CORVALLIS, Ore. – The Hinsdale Wave Research Laboratory at Oregon State University has completed installation of a new $1.1 million “hurricane” wavemaker that’s the largest of its type in the nation, able to more accurately simulate the types of waves and flooding that can cause billions of dollars in damage.
Researchers plan to use the new technology in a series of major research projects, involving scientists from all over the world, to study the impact of hurricanes and tsunamis on structures and how these events lead to flooding that can overtop a levee or cause severe coastal erosion.
The new system was funded by the National Science Foundation. The state of Oregon, through its Engineering Technology Innovation Council, also provided another $1 million to upgrade offices and laboratories at the center.
“We now have an advanced research facility that will help us learn more about how to reduce hurricane damage, deal with major storms and prepare for tsunamis,” said Dan Cox, professor of civil engineering and director of the laboratory. “This is a national asset, an investment made here in Oregon in part because the NSF recognizes that we’re committed to sharing the facility in collaboration with other researchers from all over the U.S. and the world.”

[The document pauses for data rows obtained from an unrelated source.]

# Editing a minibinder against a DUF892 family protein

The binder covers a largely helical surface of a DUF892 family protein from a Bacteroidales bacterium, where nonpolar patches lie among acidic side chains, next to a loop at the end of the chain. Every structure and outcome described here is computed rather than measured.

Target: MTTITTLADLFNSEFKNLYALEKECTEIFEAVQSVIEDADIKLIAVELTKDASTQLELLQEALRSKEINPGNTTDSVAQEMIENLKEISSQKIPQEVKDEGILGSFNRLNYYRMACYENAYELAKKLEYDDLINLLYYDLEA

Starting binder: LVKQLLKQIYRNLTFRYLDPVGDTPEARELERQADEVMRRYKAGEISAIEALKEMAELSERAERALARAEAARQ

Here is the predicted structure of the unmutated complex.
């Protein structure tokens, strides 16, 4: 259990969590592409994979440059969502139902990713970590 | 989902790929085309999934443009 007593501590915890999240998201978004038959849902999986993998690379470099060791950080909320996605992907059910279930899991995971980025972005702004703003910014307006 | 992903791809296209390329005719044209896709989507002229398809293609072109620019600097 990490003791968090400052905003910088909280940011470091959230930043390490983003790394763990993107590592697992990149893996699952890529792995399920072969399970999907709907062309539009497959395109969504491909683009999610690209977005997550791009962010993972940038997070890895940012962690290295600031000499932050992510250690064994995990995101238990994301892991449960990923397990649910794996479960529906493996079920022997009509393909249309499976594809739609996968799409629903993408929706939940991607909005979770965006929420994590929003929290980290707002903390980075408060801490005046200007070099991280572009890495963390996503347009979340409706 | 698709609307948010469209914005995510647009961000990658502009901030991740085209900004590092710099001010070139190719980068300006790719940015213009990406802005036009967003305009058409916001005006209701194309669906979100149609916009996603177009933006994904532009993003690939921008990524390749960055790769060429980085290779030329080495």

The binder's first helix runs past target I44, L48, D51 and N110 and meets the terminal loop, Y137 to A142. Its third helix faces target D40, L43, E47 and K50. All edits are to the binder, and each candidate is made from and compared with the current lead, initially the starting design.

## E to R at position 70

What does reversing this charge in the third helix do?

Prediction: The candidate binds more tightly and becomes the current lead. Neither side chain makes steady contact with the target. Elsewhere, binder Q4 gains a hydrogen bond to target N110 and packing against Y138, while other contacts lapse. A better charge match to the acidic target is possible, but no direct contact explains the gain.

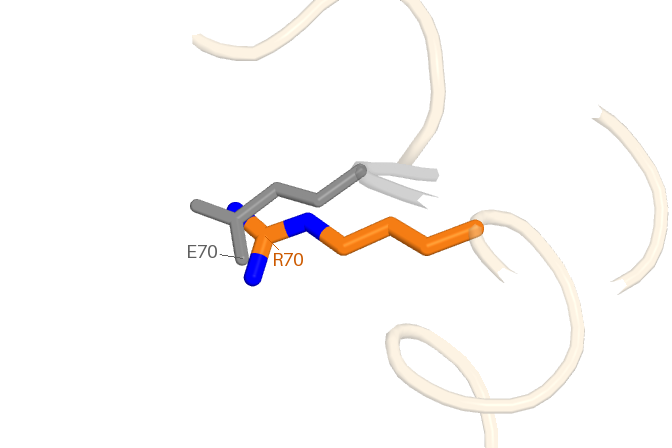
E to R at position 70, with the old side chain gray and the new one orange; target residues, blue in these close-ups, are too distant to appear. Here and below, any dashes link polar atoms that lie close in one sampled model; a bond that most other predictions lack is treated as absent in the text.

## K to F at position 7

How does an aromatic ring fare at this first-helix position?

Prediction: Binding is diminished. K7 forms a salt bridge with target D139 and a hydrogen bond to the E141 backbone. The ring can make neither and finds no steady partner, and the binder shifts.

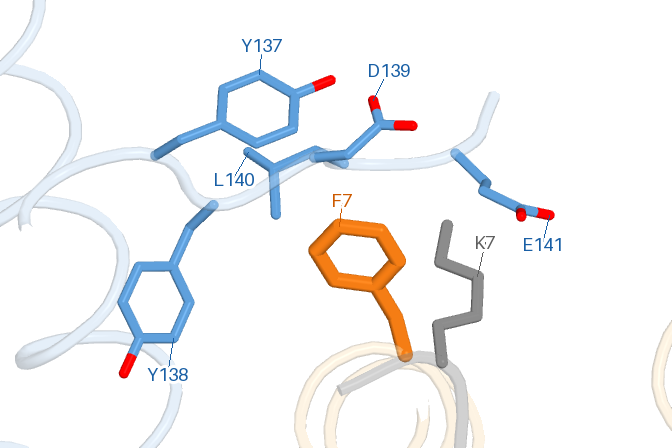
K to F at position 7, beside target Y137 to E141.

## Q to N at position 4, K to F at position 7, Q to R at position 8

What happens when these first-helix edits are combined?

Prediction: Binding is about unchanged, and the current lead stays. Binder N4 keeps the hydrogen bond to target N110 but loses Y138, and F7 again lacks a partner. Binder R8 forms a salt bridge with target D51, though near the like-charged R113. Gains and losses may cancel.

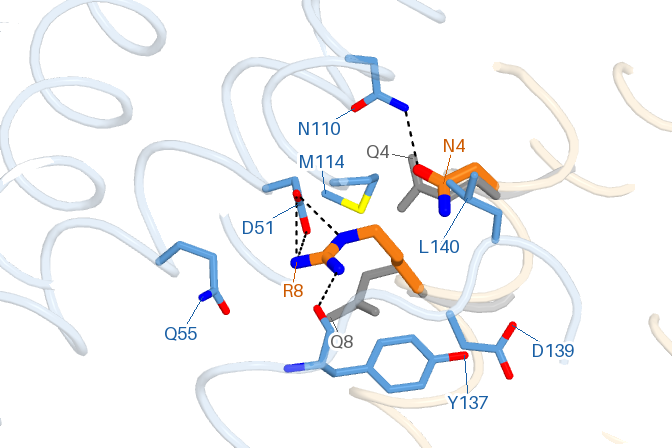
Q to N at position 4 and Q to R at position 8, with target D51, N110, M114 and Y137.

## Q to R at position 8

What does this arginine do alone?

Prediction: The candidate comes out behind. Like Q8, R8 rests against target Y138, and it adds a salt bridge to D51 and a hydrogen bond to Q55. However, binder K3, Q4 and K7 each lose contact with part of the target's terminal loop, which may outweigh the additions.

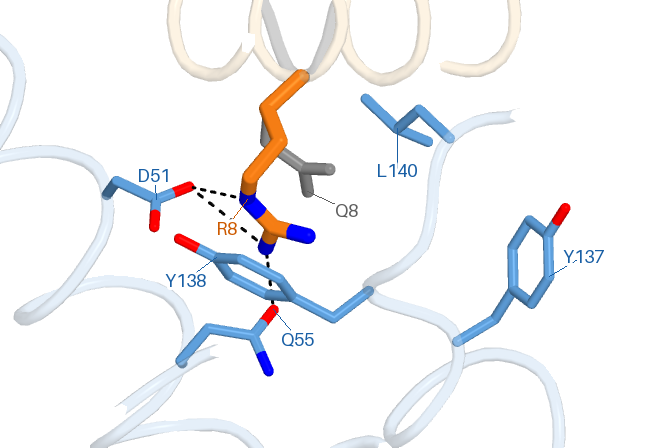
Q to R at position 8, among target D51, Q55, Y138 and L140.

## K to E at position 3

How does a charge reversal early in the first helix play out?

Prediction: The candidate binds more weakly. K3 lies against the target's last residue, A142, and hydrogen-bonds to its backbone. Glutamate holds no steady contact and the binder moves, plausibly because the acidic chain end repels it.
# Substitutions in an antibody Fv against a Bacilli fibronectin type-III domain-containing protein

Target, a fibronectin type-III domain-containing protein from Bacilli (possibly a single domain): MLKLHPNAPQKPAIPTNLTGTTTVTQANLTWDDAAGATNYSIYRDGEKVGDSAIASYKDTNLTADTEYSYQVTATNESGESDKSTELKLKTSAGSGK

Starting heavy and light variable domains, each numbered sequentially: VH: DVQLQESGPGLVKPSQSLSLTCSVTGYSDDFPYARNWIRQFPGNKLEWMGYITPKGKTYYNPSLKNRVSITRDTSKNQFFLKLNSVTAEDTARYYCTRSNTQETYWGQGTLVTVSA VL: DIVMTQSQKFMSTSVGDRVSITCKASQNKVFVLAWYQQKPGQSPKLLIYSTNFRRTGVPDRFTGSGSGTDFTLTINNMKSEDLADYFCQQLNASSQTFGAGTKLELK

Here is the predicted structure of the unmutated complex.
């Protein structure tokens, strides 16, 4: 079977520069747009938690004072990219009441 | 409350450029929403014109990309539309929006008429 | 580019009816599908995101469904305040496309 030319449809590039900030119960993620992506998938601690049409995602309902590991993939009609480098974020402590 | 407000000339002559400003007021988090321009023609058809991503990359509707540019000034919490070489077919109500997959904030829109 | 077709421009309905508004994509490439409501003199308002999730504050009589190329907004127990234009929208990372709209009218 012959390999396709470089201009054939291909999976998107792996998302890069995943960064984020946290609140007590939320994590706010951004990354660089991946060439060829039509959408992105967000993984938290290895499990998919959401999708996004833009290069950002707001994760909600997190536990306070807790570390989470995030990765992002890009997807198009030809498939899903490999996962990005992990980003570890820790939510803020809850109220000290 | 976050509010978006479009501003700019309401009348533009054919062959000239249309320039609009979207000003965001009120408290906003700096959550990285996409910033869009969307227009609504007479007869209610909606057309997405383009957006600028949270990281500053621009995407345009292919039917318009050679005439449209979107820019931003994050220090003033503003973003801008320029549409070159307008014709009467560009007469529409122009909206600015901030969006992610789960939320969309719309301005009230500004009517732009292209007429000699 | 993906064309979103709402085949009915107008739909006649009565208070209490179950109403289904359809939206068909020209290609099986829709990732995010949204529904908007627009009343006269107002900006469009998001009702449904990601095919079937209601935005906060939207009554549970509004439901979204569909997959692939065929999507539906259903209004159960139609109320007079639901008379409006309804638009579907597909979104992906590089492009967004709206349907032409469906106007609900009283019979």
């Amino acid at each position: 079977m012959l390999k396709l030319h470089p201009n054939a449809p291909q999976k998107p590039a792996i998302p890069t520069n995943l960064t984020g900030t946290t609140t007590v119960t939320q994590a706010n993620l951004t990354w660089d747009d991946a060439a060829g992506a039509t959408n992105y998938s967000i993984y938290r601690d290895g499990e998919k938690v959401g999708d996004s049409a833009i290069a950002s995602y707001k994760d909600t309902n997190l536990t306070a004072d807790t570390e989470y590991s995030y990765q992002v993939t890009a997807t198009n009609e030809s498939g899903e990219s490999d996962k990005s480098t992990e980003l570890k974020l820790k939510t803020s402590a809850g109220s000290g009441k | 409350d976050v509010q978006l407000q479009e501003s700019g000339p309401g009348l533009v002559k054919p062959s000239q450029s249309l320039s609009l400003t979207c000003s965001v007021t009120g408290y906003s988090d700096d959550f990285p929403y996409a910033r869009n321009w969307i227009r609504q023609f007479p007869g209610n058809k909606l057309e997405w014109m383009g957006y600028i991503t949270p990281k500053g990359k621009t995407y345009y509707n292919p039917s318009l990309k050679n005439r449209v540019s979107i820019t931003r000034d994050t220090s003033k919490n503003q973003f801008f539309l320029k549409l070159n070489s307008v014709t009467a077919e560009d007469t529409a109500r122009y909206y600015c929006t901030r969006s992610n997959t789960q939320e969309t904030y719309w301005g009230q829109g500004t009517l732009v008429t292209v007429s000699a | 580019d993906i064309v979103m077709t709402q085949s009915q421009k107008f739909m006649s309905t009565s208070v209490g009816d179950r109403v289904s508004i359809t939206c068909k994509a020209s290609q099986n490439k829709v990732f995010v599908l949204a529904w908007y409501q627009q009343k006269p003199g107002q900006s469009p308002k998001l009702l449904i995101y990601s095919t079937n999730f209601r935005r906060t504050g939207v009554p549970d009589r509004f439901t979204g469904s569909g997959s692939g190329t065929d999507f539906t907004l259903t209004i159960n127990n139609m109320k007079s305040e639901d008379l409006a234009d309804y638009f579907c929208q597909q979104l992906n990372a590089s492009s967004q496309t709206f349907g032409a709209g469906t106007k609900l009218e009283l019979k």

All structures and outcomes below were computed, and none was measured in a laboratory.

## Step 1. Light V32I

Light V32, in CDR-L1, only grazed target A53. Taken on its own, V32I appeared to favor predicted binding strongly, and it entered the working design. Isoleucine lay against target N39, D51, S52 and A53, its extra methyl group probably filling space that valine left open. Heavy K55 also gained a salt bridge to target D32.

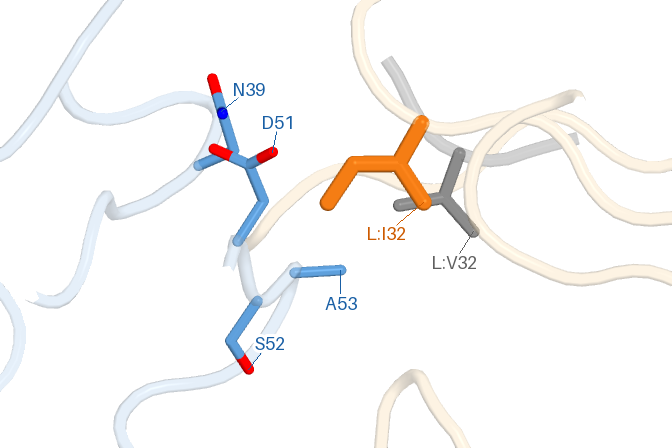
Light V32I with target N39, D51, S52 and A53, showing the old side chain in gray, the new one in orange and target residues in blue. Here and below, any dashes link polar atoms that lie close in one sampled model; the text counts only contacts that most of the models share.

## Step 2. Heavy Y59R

The “hurricane” waves produced by the new system are not actually driven by wind, but are “long period,” shallow water waves much like those generated by sustained hurricane-force winds or tsunami events. The previous system was better suited to producing taller waves.
A full schedule of research projects will begin soon. This summer, the new system will be used to study tsunami impacts on wooden structures – a topic of considerable importance to Oregon, which is at significant risk of a tsunami from major earthquakes on the Cascadia Subduction Zone.
This fall, a study will begin on how hurricane-forced waves can overtop levees and what effect that has, in a study funded by the Department of Homeland Security. Another initiative will look at the impact of heavier storms and coastal erosion on vegetation, which may be an increasing concern with the sea level rise anticipated from global warming. And other work is planned to study the survivability and mechanical durability of wave energy systems, in collaboration with OSU scientists and private industry.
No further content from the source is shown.